3.主が祝福してゆだねられた食物(16節)

 使徒たちは、主が祝福されたパンと魚を受け取って配りました。
 ここでは、ヨハネが述べるような五つのパンと二匹の魚を提供した子ども、マルコやマタイが述べる、食べ物をチェックしに行く弟子たちの動き などは一切触れられず、主が食物を祝福し、弟子たちがパンを配り、群衆が満腹したことが簡潔に述べられます。そこに強調点があるようです。
 弟子たちは、何もなしに人々を養えと命じられたのではありません。

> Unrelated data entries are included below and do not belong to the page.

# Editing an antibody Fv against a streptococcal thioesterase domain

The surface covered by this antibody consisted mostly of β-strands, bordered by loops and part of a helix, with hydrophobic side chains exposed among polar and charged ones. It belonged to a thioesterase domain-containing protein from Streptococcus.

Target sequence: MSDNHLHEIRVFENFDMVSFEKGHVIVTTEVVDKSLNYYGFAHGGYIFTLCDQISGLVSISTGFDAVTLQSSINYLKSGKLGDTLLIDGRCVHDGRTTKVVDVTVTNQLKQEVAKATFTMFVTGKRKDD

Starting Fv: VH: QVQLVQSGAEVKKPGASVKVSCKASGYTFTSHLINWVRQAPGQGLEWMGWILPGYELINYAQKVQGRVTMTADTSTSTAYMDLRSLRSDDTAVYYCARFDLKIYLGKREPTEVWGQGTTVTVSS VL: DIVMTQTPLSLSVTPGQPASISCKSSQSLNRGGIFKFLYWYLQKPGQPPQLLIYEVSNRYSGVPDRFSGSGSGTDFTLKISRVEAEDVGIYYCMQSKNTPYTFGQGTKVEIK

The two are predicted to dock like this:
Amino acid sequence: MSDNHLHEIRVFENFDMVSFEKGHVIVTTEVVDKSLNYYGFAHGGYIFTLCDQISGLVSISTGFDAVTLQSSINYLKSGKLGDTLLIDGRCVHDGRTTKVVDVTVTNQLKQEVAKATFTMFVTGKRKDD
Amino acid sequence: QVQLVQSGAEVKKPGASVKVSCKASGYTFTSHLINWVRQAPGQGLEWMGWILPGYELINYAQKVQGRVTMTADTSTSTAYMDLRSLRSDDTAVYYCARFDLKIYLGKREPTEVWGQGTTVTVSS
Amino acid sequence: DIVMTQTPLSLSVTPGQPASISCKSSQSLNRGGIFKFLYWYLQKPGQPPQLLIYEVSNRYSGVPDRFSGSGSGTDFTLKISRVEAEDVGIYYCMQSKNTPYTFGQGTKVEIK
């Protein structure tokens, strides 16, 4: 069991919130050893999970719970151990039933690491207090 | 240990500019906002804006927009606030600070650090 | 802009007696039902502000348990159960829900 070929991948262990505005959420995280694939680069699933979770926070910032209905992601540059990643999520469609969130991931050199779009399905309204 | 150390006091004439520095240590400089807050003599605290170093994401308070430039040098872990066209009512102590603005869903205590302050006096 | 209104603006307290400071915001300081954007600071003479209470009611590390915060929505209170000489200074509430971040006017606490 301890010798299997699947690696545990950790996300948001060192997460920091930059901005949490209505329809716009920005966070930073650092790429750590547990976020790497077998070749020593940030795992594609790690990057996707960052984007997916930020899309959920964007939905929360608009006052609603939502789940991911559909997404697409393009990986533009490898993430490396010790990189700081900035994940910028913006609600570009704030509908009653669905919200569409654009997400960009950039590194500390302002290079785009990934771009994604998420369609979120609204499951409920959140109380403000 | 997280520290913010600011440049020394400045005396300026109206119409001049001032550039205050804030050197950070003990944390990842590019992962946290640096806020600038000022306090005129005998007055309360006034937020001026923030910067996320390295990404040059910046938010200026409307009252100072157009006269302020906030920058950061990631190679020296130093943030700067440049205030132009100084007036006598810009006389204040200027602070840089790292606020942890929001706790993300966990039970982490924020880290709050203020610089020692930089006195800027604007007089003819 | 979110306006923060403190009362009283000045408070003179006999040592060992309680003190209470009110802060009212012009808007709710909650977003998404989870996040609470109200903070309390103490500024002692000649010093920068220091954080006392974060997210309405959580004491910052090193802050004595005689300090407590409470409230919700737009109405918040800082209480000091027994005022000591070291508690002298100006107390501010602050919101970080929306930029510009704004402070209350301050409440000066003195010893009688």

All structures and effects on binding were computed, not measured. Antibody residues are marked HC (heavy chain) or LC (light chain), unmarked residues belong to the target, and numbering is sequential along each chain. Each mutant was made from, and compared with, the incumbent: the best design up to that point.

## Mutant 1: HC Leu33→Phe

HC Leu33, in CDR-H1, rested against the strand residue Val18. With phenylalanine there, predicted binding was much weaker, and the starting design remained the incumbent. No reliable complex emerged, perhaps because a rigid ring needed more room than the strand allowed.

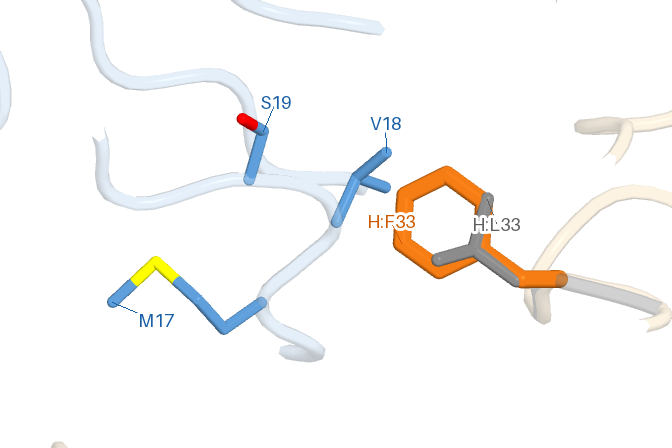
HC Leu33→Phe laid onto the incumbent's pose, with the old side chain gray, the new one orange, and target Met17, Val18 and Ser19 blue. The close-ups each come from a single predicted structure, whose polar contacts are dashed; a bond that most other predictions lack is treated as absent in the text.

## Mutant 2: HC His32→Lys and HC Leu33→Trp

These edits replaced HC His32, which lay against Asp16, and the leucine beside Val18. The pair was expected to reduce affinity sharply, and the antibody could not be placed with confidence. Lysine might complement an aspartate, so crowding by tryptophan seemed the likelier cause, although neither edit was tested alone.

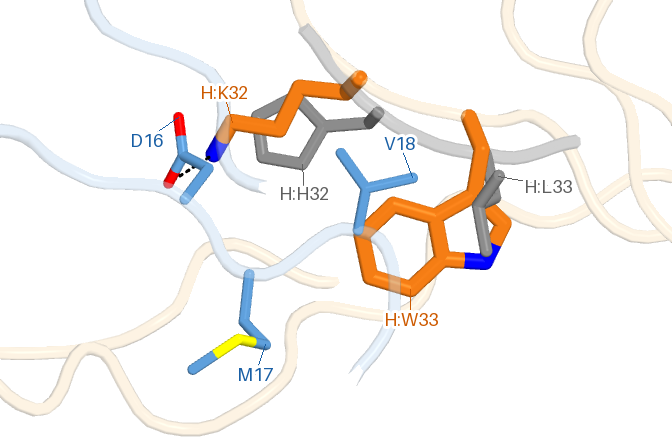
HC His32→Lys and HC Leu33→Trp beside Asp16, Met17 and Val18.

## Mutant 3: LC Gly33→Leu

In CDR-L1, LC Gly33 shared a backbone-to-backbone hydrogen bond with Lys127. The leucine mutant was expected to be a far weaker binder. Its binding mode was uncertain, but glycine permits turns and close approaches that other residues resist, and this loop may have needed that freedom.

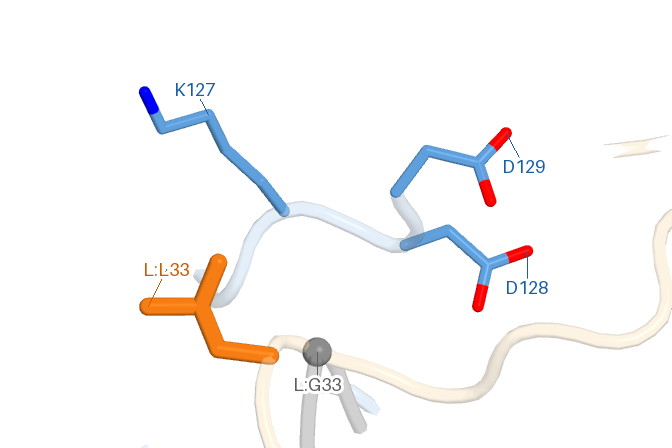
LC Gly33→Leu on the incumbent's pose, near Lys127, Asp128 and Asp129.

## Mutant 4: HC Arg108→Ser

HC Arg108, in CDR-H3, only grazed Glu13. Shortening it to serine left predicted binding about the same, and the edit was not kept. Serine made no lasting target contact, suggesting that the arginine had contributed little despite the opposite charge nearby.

主が祝福された食物が彼らに渡されたのです。それらは、皆で分ければ分け るほど増え、皆が満腹しました。
 私たちは、主から神の愛をいただき、さまざまな能力や賜物をいただいています。タレントは、生来の能力とも言えますが、タラントのたとえ (マタイ二四14~30)では、主人からしもべにゆだねられたものです。生来の能力さえも、自分で獲得したのではなく、神様からのものです。 それらは、教会のため、人々のため、分ければ分けるほど祝福され、増やされるのです。

4.使徒たち自身への養い(17節)

 人々は食べて満腹しました。そして、使徒たちには、パンの破片が十二かご、一人一かごずつの食物が残されました。
 使徒たちは最後に食事しました。キリストのしもべは、いつも自分が最後です。しかし、それは一人で食べきれないほどの豊かな食事でした。新 改訳欄外注は、この原語は「大型のかご」を示唆すると言います。使徒たち自身も、養われる必要がありました。しかし、その豊かな養いが、他の 多くの人のために、さらに働き、分け与える力となるのです。
 分ければ分けるほど増える食物は、分けた人自身をも養うに余りあるものです。自分のためだけに生きるのは、何と寂しく、貧しい生き方でしょ うか。分け与える人生は他者に多くの祝福をもたらし、自分自身も満ち溢れるのです。愛すれば、ますます愛に満たされ、分け与えれば、ますます 喜びに溢れます。そしてそれが、さらに分け与え、人を養う働きの力となるのです。